Sin embargo, al cumplir los cuatro años el niño enfermó y los remedios que la tribu conocía para tratar las enfermedades no sirvieron de nada. Murió y su madre, acompañada por las mujeres de la tribu, preparó su entierro en un acantilado de piedra caliza, en un abrigo  a suficiente altura para que los animales no entraran y se comieran su cuerpecito.

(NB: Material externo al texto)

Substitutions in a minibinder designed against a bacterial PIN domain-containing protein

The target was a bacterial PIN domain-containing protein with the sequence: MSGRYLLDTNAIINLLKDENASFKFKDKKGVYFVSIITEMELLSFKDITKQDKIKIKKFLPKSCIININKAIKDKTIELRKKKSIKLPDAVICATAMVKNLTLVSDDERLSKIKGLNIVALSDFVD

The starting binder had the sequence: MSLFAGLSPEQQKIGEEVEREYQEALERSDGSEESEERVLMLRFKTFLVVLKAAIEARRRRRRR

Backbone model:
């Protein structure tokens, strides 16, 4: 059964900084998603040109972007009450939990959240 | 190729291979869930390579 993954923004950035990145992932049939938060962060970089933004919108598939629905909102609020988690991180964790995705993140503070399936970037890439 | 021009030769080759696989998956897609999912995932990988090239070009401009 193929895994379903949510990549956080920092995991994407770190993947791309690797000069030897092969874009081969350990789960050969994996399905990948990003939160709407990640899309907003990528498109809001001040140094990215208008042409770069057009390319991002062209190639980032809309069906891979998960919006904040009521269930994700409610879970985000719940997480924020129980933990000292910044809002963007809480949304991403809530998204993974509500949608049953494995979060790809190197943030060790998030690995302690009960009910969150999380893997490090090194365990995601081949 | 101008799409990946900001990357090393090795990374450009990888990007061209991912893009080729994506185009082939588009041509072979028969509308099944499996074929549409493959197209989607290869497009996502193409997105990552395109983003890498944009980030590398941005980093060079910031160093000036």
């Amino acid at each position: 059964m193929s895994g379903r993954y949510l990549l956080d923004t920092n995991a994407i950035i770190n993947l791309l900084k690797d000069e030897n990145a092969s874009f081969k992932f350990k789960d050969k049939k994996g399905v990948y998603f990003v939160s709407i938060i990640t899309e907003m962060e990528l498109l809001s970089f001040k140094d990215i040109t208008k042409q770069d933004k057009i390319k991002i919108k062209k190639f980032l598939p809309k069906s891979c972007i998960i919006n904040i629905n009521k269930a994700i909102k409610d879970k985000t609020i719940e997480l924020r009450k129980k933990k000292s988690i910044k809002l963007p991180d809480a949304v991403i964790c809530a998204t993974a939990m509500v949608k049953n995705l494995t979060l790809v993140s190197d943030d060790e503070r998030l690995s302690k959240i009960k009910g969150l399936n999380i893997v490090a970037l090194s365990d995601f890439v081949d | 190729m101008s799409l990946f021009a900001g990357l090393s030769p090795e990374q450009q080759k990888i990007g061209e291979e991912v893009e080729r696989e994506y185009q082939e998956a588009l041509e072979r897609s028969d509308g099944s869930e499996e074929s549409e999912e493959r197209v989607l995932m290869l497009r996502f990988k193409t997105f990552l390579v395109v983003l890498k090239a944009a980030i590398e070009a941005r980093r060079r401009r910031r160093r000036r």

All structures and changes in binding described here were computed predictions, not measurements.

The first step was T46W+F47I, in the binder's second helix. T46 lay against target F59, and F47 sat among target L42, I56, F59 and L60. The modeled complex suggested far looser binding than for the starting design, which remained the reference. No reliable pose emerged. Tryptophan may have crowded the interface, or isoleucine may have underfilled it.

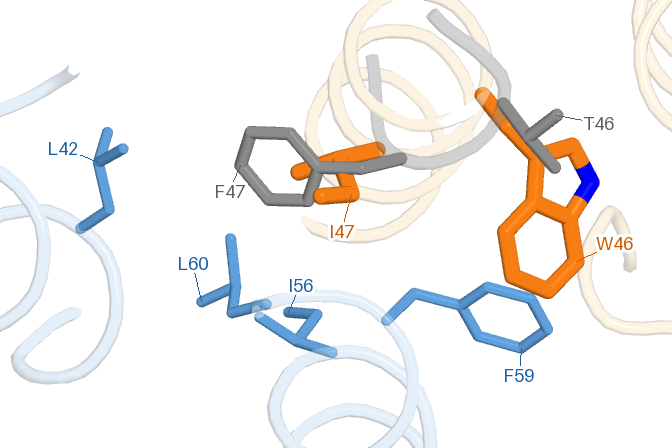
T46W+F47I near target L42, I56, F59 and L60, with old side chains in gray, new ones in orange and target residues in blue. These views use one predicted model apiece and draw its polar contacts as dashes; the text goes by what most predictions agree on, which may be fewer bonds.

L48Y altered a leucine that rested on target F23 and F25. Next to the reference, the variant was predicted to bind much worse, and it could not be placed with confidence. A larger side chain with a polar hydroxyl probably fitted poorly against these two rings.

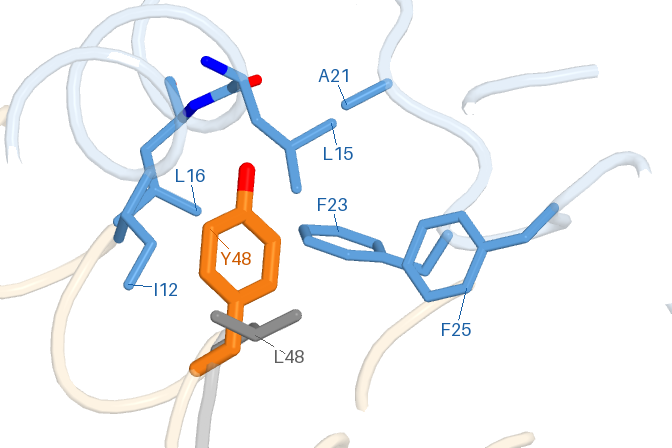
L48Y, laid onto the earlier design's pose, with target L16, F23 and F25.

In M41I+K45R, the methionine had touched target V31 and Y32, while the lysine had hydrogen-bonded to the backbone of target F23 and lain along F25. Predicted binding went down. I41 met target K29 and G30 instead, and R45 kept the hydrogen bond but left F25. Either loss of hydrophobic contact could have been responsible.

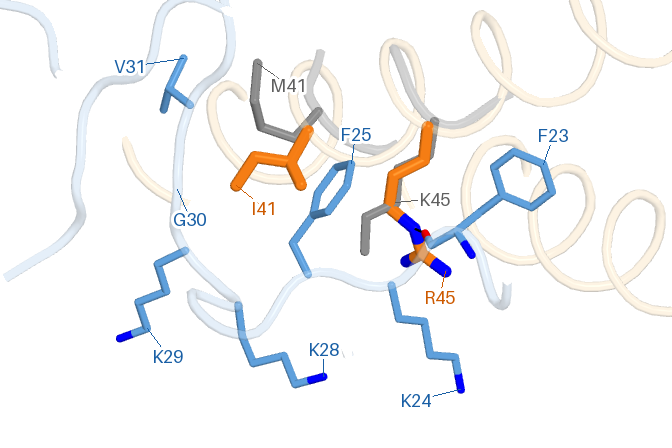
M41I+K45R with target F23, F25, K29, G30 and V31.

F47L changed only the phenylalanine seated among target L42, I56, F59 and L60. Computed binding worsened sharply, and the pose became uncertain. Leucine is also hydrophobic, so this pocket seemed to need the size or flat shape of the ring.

En la pared posterior del abrigo cavaron una fosa poco profunda, apilaron ramas de pino y les prendieron fuego. Cuando se extinguió, depositaron una piel que cubrieron de ocre rojo, sobre ella depositaron cuidadosamente el cuerpo del niño con la cabeza y el torso en alto y cubierto por otra piel también teñida de ocre. En el cuello llevaba su colgante favorito, una concha de bígaro atlántico (littorina littorea) y en la cabeza un tocado hecho de dientes de ciervo perforados y teñidos de ocre rojo. A su alrededor colocaron huesos de ciervo y entre sus piernas un conejo.

Y así llegó hasta nuestros días. Los arqueólogos lo encontraron en un lugar llamado Lagar Velho, en el lado sur del Valle de Lapedo cerca de Leiria, centro oeste de Portugal, a 140 km  al norte de Lisboa. El radiocarbono lo dató en 24.500 años aproximadamente.